This difference affects launch cost, schedule, engineering design, and the amount of space hardware that is discarded.

Key Facts

  • Tsiolkovsky rocket equation: Δv = ve ln(m0 / mf)
  • Payload fraction = payload mass / liftoff mass
  • Cost per kilogram = launch cost / payload mass
  • Reusable boosters need extra mass for landing fuel, legs, grid fins, and thermal protection.
  • Expendable rockets can use nearly all available propellant for ascent, often giving higher payload for the same vehicle size.
  • A reusable system becomes most valuable when refurbishment cost and turnaround time are much lower than building a new booster.

Vocabulary

Expendable launch vehicle
A rocket designed for one use, with stages or major parts discarded after launch.
Reusable launch vehicle
A rocket system designed to recover and fly major components again after inspection and refurbishment.
Staging
The process of dropping empty rocket sections so the remaining vehicle has less mass to accelerate.
Retropropulsion
The use of rocket engines firing opposite the direction of motion to slow a vehicle for descent or landing.
Turnaround time
The time needed to prepare a recovered rocket component for its next flight.

Common Mistakes to Avoid

  • Assuming reusable always means cheaper. Reuse only reduces cost if recovery, inspection, repairs, and lost payload capacity cost less than building a new stage.
  • Ignoring landing propellant in payload estimates. A reusable booster must reserve fuel for entry burns, landing burns, and control, so it cannot use all propellant for reaching orbit.
  • Thinking the entire rocket usually lands back on Earth. In many reusable systems, only the first stage or booster is recovered while upper stages may still be expendable.
  • Comparing launch price without comparing payload mass.
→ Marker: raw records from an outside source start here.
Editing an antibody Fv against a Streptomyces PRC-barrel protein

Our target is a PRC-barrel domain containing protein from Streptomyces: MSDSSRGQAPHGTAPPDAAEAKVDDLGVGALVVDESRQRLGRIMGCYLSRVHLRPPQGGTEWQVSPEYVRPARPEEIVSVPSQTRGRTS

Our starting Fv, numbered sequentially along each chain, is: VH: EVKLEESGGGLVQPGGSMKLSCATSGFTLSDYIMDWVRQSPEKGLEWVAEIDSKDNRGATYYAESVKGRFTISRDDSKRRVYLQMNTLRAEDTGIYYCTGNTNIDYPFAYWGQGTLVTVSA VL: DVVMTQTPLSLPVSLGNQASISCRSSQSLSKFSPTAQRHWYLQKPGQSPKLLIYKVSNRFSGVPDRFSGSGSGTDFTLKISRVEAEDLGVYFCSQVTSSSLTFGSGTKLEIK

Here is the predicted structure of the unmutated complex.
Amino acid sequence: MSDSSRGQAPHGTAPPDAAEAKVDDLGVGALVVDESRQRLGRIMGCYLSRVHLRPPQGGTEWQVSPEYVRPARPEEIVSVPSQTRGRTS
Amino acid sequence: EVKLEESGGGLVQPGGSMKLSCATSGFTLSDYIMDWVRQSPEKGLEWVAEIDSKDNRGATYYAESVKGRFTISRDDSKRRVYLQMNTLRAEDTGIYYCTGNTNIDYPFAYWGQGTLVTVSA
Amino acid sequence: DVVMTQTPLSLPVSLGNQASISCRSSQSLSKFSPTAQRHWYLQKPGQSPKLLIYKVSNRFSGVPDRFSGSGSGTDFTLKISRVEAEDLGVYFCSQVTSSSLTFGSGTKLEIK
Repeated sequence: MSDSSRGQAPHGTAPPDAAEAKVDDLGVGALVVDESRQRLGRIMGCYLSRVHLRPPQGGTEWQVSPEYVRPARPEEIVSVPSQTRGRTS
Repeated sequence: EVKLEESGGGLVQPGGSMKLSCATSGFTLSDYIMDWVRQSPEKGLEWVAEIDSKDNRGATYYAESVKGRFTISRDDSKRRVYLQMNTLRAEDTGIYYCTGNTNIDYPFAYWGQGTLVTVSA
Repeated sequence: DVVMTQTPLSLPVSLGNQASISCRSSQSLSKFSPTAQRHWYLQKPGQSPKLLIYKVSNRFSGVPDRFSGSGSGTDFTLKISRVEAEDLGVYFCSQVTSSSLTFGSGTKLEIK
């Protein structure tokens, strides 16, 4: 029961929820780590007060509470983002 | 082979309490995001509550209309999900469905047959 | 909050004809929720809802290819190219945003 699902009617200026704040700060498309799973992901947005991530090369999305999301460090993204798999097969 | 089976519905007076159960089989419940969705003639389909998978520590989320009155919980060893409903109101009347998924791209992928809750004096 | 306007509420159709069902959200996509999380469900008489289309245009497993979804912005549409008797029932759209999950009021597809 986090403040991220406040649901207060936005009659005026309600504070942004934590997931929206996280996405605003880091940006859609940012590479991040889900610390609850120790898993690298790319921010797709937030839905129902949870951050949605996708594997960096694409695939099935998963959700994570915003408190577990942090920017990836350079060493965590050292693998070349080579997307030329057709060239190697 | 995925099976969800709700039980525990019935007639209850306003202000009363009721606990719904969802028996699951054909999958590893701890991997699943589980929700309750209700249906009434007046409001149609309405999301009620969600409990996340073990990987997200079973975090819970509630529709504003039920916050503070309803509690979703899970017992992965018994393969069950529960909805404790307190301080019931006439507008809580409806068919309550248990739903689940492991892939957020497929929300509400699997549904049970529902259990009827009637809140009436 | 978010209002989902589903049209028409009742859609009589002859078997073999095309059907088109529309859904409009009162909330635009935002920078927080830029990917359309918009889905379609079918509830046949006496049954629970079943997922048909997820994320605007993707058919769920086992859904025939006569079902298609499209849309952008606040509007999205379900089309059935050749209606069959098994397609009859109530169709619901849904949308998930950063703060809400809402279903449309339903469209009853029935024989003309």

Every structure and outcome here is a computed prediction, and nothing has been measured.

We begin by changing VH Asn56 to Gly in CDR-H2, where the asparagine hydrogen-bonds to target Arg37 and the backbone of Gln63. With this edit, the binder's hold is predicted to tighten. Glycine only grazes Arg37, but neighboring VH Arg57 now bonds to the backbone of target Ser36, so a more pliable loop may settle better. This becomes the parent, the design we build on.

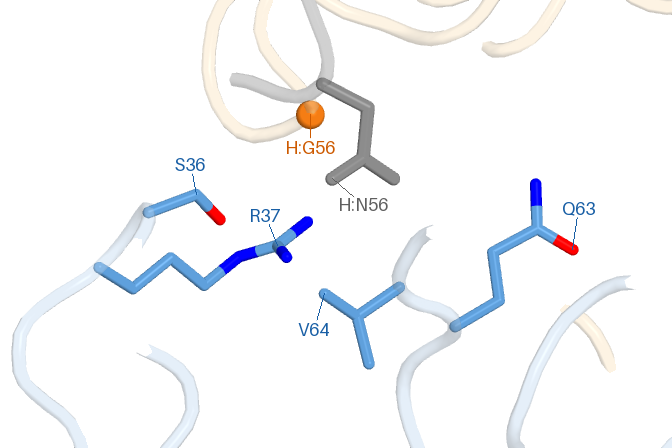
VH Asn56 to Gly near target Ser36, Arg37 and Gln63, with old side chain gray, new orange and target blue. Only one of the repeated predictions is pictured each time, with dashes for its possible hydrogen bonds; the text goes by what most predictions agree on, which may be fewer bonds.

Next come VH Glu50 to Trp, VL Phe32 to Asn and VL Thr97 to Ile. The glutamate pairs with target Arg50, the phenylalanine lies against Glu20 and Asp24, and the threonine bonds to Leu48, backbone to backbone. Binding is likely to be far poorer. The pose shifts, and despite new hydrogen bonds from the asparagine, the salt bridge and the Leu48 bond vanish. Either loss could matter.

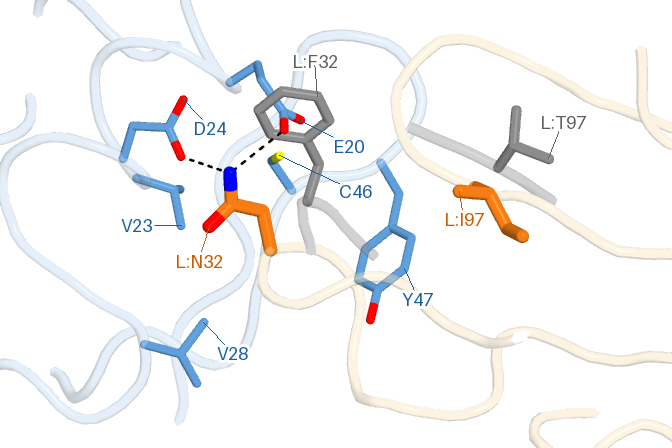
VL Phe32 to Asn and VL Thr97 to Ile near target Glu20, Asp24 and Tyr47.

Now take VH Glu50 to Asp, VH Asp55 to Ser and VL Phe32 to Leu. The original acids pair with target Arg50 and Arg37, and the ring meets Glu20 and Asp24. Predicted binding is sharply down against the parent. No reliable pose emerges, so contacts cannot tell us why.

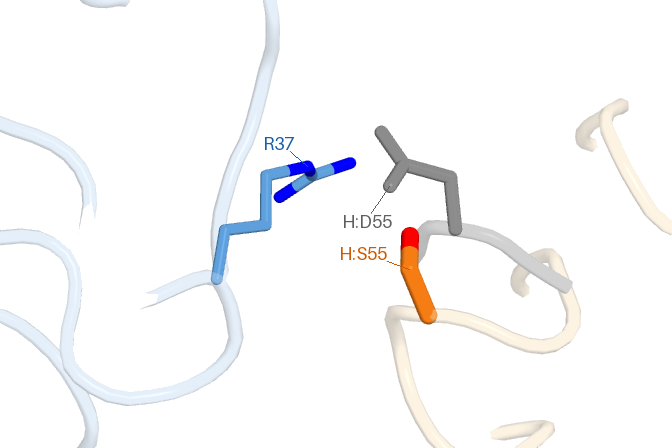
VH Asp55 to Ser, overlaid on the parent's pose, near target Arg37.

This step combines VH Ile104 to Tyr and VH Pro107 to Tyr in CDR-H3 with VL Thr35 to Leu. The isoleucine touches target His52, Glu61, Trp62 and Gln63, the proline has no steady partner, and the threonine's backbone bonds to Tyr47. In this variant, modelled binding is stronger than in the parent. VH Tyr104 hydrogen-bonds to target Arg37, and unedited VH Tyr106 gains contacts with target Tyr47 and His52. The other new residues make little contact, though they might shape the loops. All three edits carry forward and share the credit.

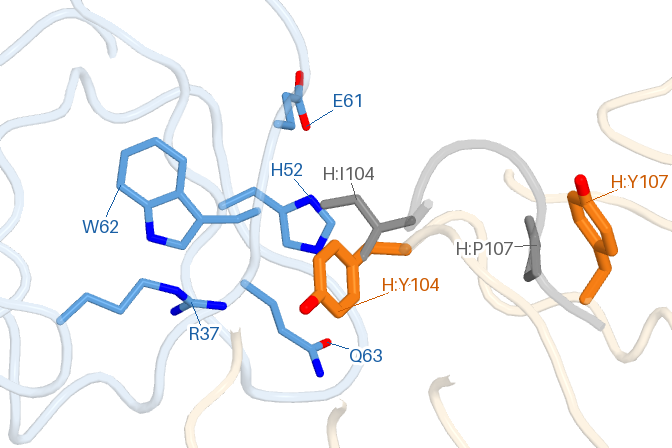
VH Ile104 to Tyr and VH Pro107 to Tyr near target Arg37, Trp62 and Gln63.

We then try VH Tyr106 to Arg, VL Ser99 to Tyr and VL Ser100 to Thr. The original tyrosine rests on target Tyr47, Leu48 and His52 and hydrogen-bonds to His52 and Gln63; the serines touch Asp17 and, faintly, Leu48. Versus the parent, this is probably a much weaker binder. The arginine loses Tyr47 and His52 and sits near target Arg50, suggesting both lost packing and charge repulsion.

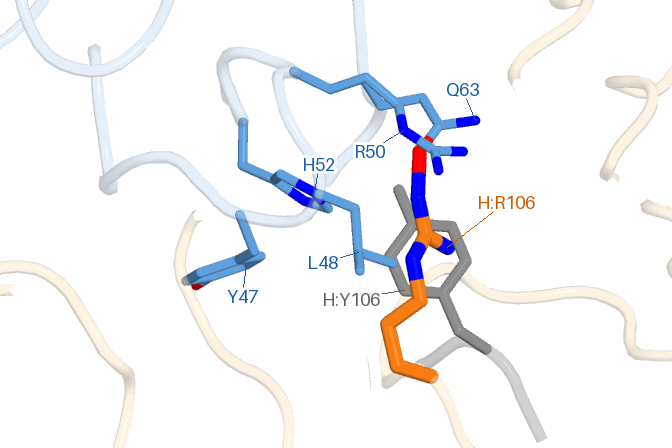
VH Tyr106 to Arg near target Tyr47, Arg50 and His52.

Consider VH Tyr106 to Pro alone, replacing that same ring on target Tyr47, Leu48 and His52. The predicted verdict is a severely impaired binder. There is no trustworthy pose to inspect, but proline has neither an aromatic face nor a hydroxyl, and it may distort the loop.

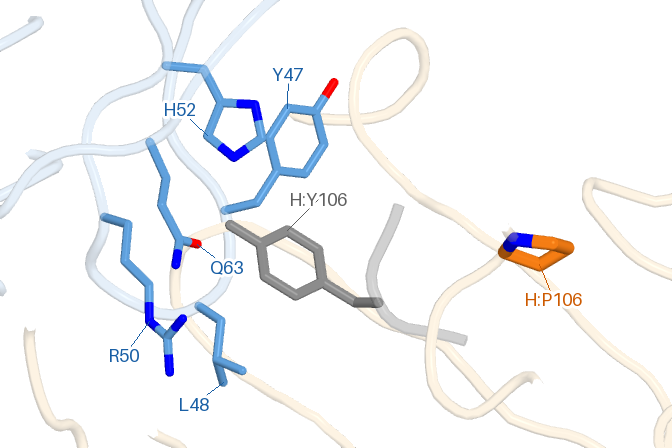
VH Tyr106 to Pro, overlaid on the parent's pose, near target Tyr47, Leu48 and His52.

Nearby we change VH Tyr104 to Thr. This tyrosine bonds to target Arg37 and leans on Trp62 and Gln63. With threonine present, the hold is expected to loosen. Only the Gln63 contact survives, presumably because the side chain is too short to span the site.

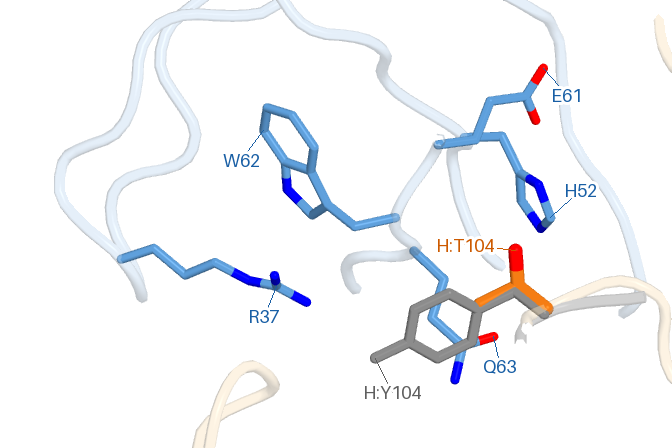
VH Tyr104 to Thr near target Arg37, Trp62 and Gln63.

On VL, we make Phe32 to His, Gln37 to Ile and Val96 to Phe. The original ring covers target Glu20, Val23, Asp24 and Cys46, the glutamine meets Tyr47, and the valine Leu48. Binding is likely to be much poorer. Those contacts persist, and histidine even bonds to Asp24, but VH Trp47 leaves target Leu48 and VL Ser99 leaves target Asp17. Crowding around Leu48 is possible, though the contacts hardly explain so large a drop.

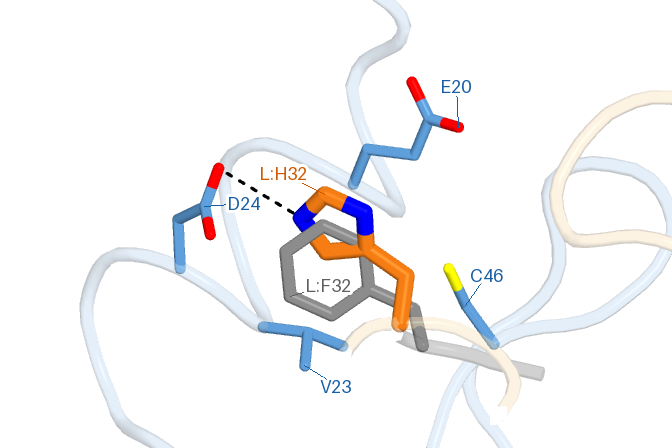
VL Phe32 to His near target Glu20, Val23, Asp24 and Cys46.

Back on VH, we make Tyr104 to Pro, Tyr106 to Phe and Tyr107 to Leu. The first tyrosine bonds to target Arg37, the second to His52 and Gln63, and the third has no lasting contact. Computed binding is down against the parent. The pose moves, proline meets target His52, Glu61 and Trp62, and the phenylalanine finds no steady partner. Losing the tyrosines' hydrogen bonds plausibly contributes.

A lower total launch price may still have a higher cost per kilogram if the rocket carries much less payload.

Practice Questions

  1. 1 An expendable rocket launch costs $90 million and carries 22,500 kg to orbit. What is its cost per kilogram?
  2. 2 A reusable rocket launch costs $67 million and carries 16,750 kg to orbit after reserving propellant for landing. What is its cost per kilogram, and how does it compare with the expendable rocket in Question 1?
  3. 3 Explain why adding landing legs, grid fins, and reserve propellant can make a reusable booster harder to design even though it may lower long-term launch costs.